Reinforcing fabric (mesh):

- There are two types of reinforcing fabric which are made in sheets of 6m x 2.4m or in the case of thinner steel in rolls of 60m x 2.4m.

Square mesh:

Example - F62
"F" means fabric
"6" means that wires are 6 mm dia.
"2" means the spaces are 2 decimetre - 200 mm

Example - F71
"F" means fabric
"7" means that wires are 7 mm dia.
"1" means the spaces are 100 mm

Square mesh

Rectangular mesh:

Example - F818

"F" means fabric

"8" means wire A is 8 mm dia.

"1" means the short side of rectangle is 1 decimetre (100 mm). The long side is normally twice the short side.

"8" means wire B is 8 mm dia.

Example - F1018
"F" means fabric
"10" means wire A is 10 mm dia.
"1" means the short side of rectangle is 100 mm
"8" means wire B is 8 mm dia.

Rectangular mesh

Reinforcing bars:

- There are two types of reinforcing bars supplied in 6 m and 10 m length for plain bars and 5 m or 10 m length for deformed bars.

Plain, round bar:
Example - R10

"R" means round
"10" means 10 mm dia,

Plain, round bar

Deformed bar (contorted)

Example - C12

"C" means contorted
"12" means 12 mm dia.

Deformed bar (contorted)

- Be aware that the code letter for deformed bars is not always a " C ".

3.4. Finishing concrete

a) Striking off excess concrete:

After the formwork has been filled with fresh concrete just above the formwork the concrete is consolidated in order to get out all air pockets inclosed into the concrete.

The excess concrete is striked off with a specially prepared wooden board or magnesium rod across the concrete, starting on one side of the concrete. It normally requires two people to do it properly.

Figure

Consolidation and strike off are often combined into a single operation by lifting the board above the fresh concrete consolidate the mixture by bouncing the concrete using the bottom edge of the board.

Figure

Return the board to the starting point and strike off by moving forward with saw-like motions across the top of the form.

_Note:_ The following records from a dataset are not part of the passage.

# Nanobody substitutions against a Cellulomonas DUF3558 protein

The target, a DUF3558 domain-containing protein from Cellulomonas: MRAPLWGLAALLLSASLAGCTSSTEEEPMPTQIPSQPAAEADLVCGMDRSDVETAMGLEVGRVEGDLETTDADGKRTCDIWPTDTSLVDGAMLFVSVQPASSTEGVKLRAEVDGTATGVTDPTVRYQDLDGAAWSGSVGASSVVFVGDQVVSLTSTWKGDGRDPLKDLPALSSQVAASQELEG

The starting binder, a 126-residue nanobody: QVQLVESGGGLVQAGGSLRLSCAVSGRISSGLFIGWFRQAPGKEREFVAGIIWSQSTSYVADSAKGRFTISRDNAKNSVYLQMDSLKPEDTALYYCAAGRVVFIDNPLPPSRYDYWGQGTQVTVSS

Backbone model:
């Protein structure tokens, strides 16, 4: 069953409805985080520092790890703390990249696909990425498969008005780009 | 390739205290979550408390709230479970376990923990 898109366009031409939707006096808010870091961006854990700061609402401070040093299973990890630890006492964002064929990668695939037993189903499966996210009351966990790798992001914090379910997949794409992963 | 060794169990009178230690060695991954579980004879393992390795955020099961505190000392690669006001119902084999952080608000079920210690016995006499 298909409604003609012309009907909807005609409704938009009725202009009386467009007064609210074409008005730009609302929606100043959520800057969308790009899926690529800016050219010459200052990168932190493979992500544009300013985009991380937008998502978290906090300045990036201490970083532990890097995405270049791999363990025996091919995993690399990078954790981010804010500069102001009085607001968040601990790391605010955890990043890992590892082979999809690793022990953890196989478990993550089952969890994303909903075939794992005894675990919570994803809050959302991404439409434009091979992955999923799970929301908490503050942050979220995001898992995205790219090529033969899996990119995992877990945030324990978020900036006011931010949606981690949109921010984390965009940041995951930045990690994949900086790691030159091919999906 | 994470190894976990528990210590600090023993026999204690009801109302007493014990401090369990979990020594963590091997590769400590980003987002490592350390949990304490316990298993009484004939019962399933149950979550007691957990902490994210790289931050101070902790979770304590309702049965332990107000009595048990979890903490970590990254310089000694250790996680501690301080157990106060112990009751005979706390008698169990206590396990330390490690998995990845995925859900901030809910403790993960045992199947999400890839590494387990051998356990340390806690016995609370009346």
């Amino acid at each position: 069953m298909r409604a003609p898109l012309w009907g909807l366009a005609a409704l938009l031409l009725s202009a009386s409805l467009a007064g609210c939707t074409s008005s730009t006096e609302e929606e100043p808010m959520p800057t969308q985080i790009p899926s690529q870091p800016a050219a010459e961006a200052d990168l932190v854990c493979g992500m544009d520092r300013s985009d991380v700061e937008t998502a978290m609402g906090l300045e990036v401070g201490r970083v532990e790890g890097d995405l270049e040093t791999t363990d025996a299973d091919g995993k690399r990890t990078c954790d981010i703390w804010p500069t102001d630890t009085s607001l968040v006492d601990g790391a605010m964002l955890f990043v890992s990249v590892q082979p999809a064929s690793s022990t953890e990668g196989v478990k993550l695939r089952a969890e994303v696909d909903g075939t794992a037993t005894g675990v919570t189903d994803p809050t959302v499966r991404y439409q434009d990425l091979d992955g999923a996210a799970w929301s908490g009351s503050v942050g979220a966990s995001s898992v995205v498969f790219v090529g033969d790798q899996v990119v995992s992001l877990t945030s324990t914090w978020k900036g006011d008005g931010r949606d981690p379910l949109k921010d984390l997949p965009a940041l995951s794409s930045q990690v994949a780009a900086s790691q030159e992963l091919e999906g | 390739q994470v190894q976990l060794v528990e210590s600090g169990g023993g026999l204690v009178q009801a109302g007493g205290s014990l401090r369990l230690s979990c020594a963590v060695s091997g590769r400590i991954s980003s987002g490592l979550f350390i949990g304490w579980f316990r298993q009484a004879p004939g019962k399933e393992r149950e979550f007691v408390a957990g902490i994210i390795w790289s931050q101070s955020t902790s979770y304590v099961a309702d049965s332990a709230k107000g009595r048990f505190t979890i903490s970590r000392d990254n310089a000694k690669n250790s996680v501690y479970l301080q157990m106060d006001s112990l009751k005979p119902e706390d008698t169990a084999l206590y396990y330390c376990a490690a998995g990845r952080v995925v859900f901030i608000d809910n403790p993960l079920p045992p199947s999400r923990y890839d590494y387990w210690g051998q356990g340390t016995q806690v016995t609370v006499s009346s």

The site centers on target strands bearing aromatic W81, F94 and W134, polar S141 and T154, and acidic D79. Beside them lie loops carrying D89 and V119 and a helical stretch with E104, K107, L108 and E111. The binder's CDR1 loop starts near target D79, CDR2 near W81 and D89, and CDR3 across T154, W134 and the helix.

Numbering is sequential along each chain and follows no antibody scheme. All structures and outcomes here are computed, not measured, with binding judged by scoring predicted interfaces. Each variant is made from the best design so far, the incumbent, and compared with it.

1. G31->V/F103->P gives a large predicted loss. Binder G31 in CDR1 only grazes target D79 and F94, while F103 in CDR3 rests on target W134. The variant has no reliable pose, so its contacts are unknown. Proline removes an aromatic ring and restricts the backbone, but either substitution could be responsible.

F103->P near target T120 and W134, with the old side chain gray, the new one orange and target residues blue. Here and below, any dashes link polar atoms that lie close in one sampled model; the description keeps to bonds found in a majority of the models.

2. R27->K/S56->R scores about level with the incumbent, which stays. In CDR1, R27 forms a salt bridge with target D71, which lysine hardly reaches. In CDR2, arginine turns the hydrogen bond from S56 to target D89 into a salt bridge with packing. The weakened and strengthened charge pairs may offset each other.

Keep the top-edge of the formwork and the edge of the strike-board clean and repeat the process forming a true surface.

b) Hand floating concrete

The size and the dimension of the concrete slab will determine the procedure of hand floating concrete.

After striking off the excess concrete, there must not be water on the surface. If the concrete has been mixed too wet you have to wait for some time till the water has gone. If necessary speed up this process by spreading cement powder on the wet surface.

When surface has dried up, start floating on the farthest corner. To avoid stepping in the wet concrete, place timber boards on the places you have to stand on.

When concrete is too dry you may have to wet it with water in order to produce a smooth finish.

Floating is done by moving the float in short circular motions. Keep a trowel near by to fill in or to remove stones from the surface.

Figure

c) Control joints:

When having large areas of concrete slab, it is advised to divide the whole slab into smaller sections, because of the shrinkage of the concrete during the drying process.

The planned spacing of the control joint weakens the slab at these joints. In case the concrete cracks because of the shrinkage, it will crack on the weakened sections.

The joints do not extend to the full depth of the slab. They are usually cut one quarter of the depth of the slab and are made with a GROOVER.

Figure

Put a straight board across the concrete and push the groover alongside the board in the fresh concrete. Push the groover back and forth until a smooth groove has been formed into the concrete.

Figure

d) Edging Concrete:

Edging concrete is done when all water and sheen (glossy appearance) have left the surface. Rounding all the edges of the concrete prevents breaking off. This is necessary on steps or other parts where there is danger of breaking off corners.

Rounding off the edges is performed by using an EDGER.

Figure

It should be run back and forth until the contour is shaped. This operation can be done easily if it is done easily when the concrete is firm but still moist.